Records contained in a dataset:
------------------------------------------------------------------------

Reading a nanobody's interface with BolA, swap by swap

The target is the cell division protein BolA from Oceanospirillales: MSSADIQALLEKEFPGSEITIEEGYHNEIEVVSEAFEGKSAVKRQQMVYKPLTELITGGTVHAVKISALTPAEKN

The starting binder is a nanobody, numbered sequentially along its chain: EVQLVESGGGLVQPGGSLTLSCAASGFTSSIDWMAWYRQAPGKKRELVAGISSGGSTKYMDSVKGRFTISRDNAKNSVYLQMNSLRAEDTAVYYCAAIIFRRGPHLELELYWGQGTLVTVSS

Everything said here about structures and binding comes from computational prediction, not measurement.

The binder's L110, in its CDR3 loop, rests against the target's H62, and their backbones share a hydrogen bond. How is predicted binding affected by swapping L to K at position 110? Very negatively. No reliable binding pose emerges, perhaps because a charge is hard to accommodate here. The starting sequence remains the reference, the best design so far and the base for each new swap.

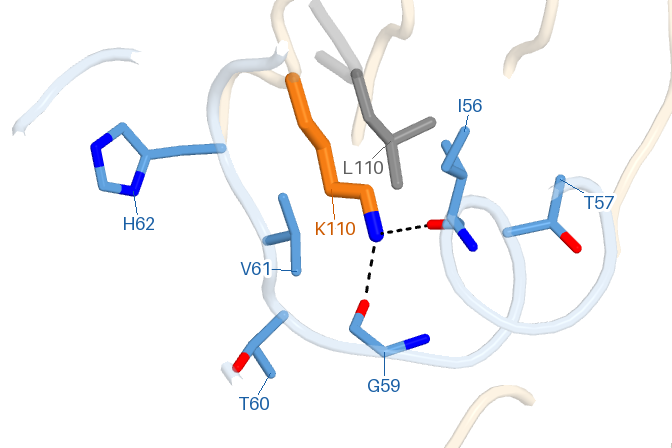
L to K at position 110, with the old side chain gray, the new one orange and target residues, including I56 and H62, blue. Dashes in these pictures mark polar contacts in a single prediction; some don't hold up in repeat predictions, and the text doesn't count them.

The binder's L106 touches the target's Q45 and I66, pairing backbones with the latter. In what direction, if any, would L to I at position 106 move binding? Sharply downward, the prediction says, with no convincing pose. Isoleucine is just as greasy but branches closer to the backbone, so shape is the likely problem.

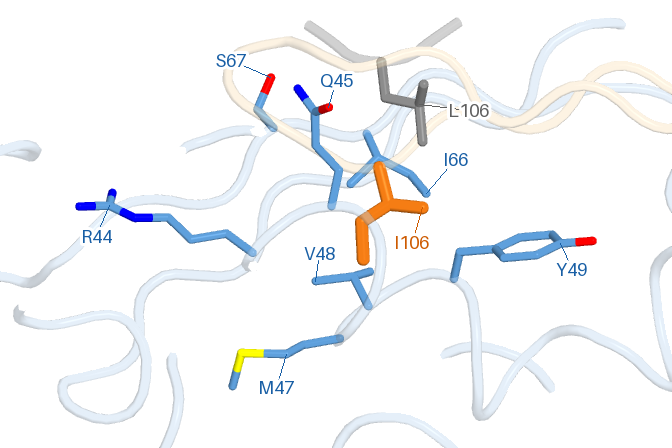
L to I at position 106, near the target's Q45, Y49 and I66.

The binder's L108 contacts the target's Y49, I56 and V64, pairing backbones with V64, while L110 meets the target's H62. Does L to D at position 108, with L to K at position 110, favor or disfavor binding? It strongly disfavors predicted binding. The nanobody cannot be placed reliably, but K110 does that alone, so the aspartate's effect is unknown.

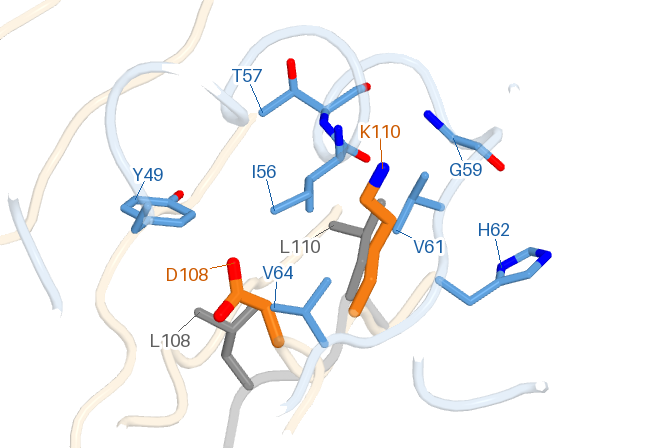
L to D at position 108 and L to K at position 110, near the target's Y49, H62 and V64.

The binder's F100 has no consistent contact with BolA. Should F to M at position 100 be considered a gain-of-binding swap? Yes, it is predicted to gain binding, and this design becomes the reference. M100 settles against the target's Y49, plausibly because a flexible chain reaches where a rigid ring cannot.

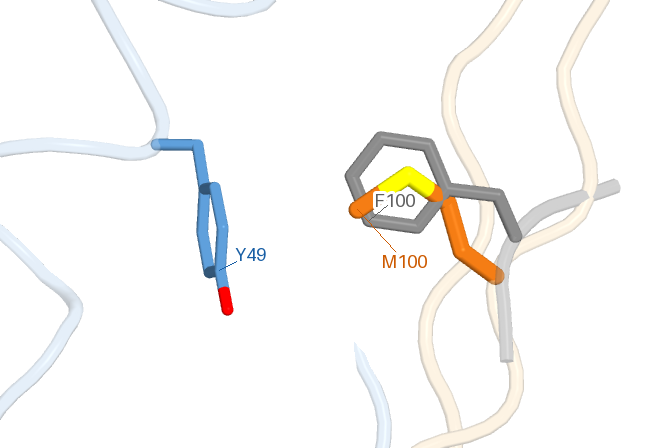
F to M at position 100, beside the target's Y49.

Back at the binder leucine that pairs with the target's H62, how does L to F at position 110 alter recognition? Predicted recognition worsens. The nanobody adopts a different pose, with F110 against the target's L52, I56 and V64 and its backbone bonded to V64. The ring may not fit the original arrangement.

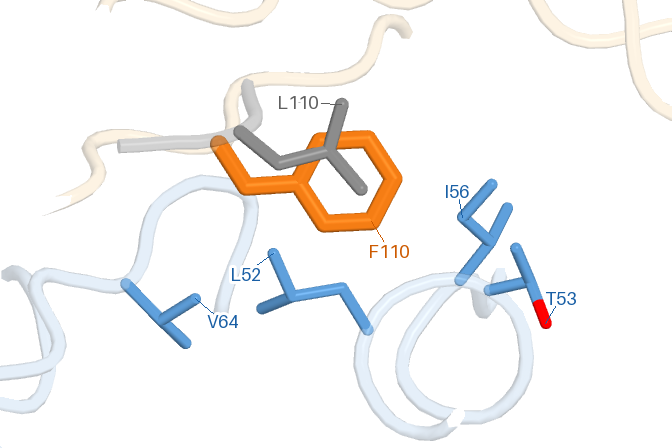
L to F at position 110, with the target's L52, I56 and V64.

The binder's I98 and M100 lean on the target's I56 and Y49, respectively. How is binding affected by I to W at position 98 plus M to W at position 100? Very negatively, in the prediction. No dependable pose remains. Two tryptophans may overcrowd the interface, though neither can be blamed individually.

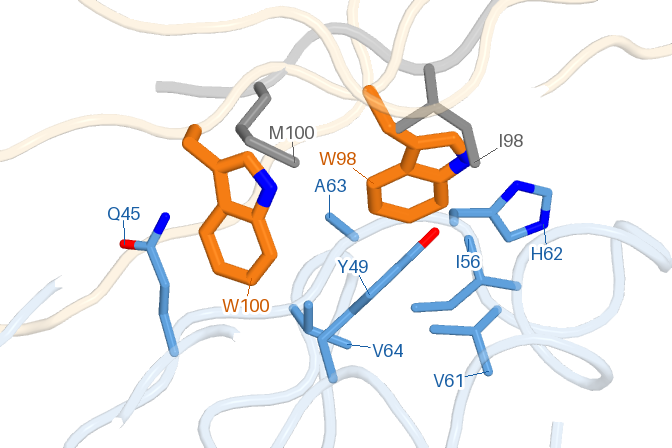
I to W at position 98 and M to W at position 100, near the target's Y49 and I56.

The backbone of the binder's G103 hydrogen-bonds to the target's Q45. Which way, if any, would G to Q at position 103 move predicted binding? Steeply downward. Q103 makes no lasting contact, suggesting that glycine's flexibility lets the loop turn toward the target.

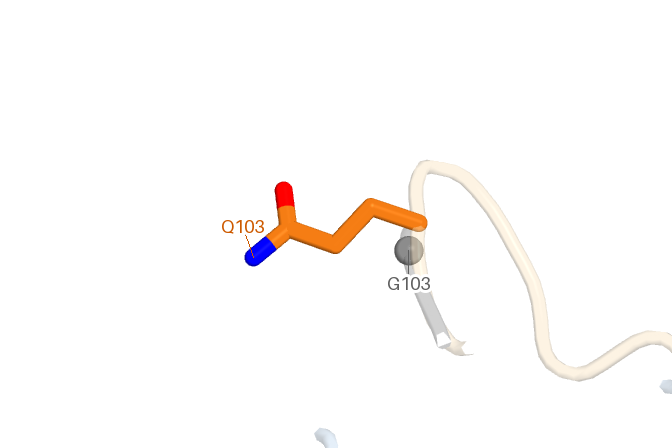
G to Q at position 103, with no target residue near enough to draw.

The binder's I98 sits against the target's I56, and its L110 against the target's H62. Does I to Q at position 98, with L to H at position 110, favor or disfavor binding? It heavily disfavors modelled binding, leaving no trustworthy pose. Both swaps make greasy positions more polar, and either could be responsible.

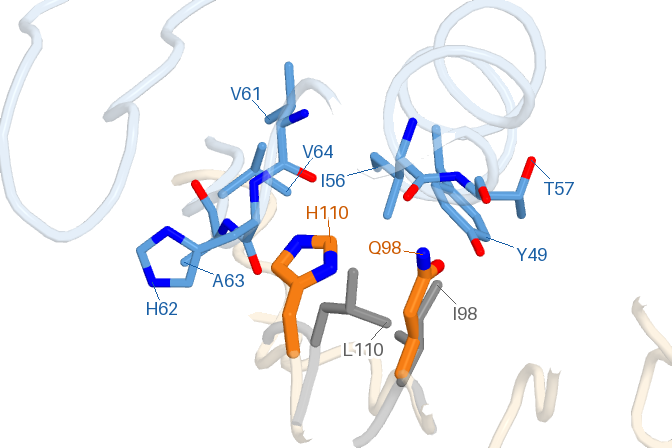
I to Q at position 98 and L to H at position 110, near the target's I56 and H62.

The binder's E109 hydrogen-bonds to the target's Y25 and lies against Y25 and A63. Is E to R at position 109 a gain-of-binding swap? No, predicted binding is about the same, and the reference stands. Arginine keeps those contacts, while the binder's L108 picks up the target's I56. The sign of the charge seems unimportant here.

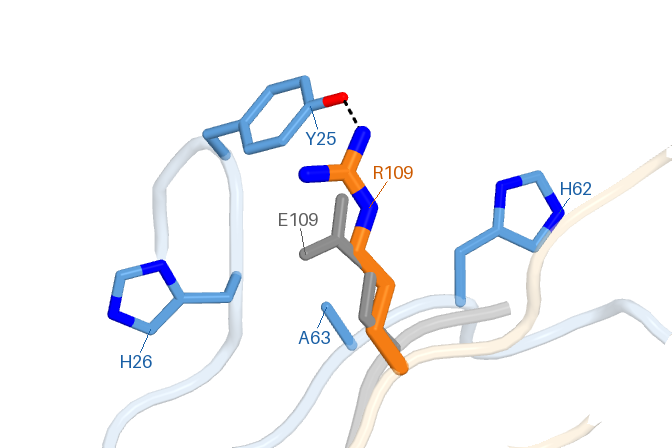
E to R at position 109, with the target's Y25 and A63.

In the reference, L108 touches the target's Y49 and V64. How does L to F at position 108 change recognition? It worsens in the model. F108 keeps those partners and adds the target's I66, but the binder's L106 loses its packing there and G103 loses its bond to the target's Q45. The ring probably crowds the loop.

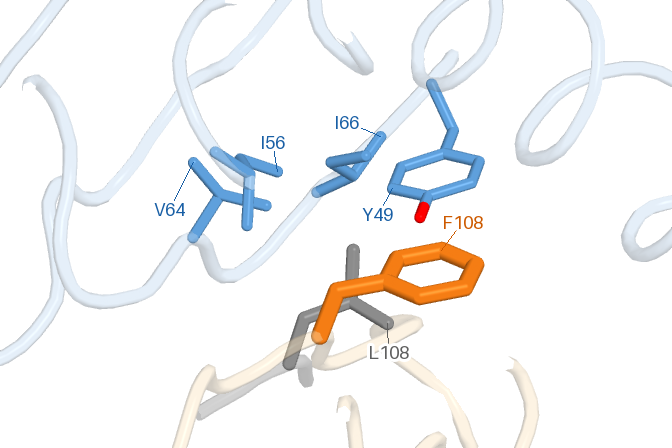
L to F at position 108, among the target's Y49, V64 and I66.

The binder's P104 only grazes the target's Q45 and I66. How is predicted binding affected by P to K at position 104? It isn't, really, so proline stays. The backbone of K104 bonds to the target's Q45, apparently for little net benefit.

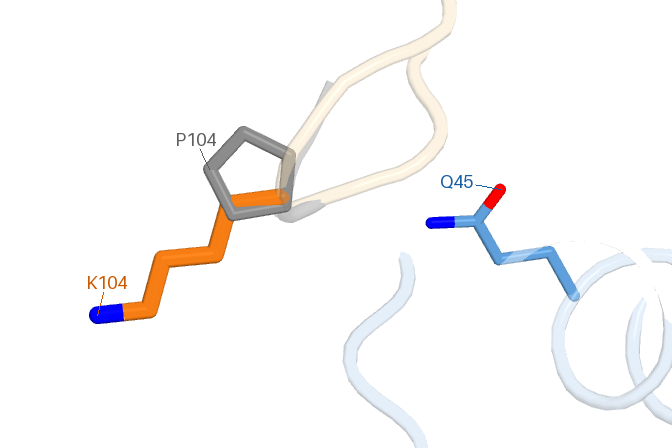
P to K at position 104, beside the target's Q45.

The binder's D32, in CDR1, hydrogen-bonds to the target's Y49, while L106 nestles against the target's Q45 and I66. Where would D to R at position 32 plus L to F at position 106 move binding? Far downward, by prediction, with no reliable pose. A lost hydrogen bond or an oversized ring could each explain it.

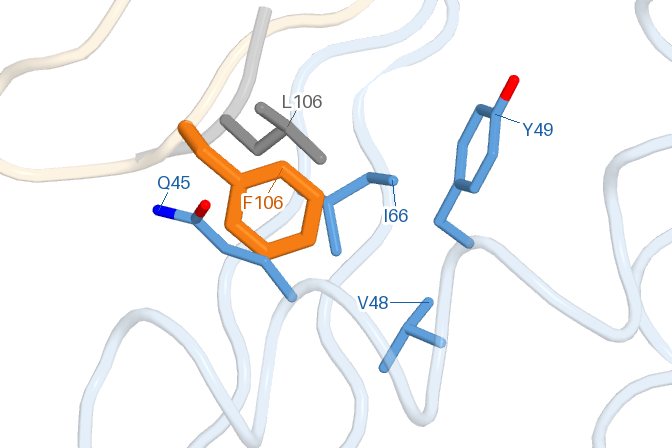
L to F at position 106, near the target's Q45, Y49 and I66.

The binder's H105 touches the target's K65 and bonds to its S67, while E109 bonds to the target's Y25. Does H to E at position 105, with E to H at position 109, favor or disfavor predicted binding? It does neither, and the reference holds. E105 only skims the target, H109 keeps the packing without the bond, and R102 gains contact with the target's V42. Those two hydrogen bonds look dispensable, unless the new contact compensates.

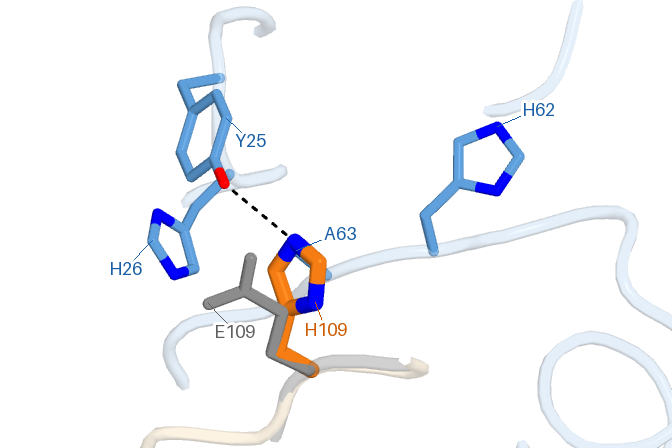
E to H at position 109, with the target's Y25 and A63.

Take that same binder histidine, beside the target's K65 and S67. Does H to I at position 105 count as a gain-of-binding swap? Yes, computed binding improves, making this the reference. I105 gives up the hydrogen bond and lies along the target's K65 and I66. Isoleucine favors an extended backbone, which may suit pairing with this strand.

------------------------------------------------------------------------

*The problem:*
From the records above, copy every line that holds the word "beside".

*Response to the task:*
F to M at position 100, beside the target's Y49.
P to K at position 104, beside the target's Q45.
Take that same binder histidine, beside the target's K65 and S67. Does H to I at position 105 count as a gain-of-binding swap? Yes, computed binding improves, making this the reference. I105 gives up the hydrogen bond and lies along the target's K65 and I66. Isoleucine favors an extended backbone, which may suit pairing with this strand.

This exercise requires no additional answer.